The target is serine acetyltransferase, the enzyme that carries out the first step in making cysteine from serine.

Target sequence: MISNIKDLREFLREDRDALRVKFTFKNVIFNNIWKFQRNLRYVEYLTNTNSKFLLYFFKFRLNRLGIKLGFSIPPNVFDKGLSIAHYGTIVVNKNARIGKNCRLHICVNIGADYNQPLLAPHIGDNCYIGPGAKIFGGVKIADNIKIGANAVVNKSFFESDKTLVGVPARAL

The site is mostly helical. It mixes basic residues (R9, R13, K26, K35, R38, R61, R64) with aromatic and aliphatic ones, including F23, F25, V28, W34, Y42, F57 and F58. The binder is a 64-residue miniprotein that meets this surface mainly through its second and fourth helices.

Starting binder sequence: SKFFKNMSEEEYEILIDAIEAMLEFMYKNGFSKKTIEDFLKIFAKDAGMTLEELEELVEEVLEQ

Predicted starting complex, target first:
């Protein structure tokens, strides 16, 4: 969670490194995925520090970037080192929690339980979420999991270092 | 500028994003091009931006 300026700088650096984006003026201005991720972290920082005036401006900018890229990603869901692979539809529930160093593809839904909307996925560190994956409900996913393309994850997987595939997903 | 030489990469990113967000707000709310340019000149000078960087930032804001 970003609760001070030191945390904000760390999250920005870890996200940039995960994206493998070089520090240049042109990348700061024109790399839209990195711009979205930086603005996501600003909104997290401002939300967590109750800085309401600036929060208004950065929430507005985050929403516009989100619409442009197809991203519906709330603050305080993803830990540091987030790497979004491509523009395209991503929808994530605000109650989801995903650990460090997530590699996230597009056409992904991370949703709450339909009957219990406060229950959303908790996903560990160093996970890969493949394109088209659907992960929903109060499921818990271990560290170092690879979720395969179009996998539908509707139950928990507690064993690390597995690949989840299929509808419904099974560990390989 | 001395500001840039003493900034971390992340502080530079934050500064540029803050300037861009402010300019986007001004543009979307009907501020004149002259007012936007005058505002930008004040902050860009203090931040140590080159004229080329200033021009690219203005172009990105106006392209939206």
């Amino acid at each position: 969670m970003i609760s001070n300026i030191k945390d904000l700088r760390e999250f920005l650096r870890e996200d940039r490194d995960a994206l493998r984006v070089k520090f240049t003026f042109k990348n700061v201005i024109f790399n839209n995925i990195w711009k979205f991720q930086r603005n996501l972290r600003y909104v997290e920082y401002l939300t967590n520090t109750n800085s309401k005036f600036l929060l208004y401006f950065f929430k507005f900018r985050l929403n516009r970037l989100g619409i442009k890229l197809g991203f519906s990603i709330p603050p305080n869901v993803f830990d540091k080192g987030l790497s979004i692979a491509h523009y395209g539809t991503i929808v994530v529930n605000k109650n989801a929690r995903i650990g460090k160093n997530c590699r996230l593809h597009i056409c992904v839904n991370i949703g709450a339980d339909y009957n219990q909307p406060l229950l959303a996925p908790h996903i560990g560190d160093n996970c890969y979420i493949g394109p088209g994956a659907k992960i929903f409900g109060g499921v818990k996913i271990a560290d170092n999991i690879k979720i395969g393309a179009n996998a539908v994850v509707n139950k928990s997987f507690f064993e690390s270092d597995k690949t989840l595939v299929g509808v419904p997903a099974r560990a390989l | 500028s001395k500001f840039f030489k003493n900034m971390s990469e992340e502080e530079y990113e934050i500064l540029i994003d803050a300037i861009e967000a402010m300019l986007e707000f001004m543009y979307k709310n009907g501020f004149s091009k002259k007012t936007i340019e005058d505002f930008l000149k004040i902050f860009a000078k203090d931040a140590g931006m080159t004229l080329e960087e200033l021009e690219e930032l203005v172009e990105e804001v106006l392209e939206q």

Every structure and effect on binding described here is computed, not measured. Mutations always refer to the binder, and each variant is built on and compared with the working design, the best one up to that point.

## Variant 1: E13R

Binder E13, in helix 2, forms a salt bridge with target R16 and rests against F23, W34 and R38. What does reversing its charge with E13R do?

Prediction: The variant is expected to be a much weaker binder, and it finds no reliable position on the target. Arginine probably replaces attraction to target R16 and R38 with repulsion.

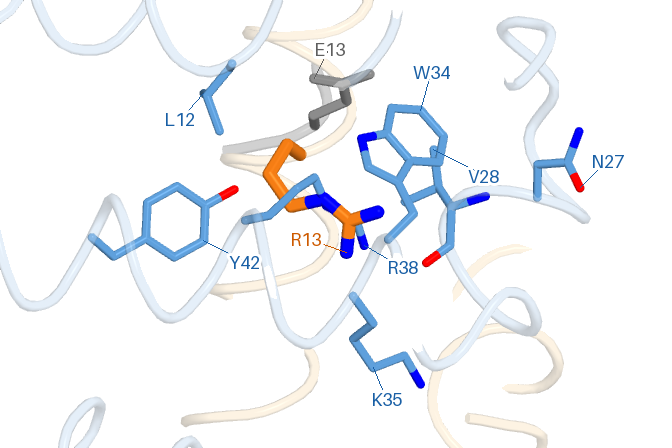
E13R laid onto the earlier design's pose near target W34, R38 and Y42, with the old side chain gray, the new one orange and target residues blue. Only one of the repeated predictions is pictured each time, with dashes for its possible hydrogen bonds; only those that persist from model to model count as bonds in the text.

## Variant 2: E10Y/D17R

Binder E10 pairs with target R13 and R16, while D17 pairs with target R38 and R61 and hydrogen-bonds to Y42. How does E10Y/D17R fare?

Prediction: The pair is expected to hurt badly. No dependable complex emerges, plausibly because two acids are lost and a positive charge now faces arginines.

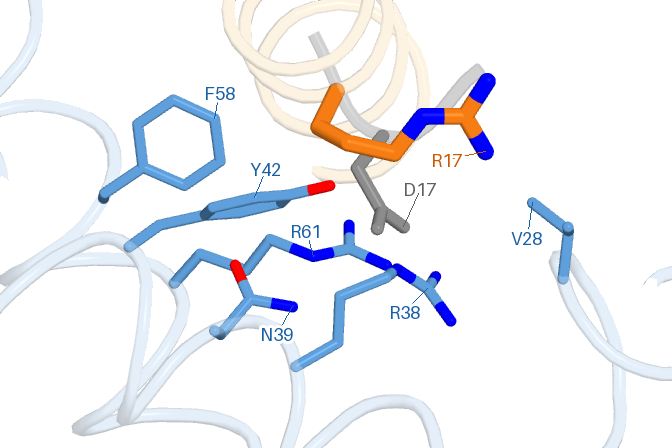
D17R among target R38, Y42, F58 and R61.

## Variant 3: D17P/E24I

----------------------------------------

### Goal of the exercise
From the line with "## Variant 1: E13R" to the final line of the records, inclusive, set down the lines exactly and add nothing; leave every picture out.

### Result
## Variant 1: E13R

Binder E13, in helix 2, forms a salt bridge with target R16 and rests against F23, W34 and R38. What does reversing its charge with E13R do?

Prediction: The variant is expected to be a much weaker binder, and it finds no reliable position on the target. Arginine probably replaces attraction to target R16 and R38 with repulsion.

E13R laid onto the earlier design's pose near target W34, R38 and Y42, with the old side chain gray, the new one orange and target residues blue. Only one of the repeated predictions is pictured each time, with dashes for its possible hydrogen bonds; only those that persist from model to model count as bonds in the text.

## Variant 2: E10Y/D17R

Binder E10 pairs with target R13 and R16, while D17 pairs with target R38 and R61 and hydrogen-bonds to Y42. How does E10Y/D17R fare?

Prediction: The pair is expected to hurt badly. No dependable complex emerges, plausibly because two acids are lost and a positive charge now faces arginines.

D17R among target R38, Y42, F58 and R61.

## Variant 3: D17P/E24I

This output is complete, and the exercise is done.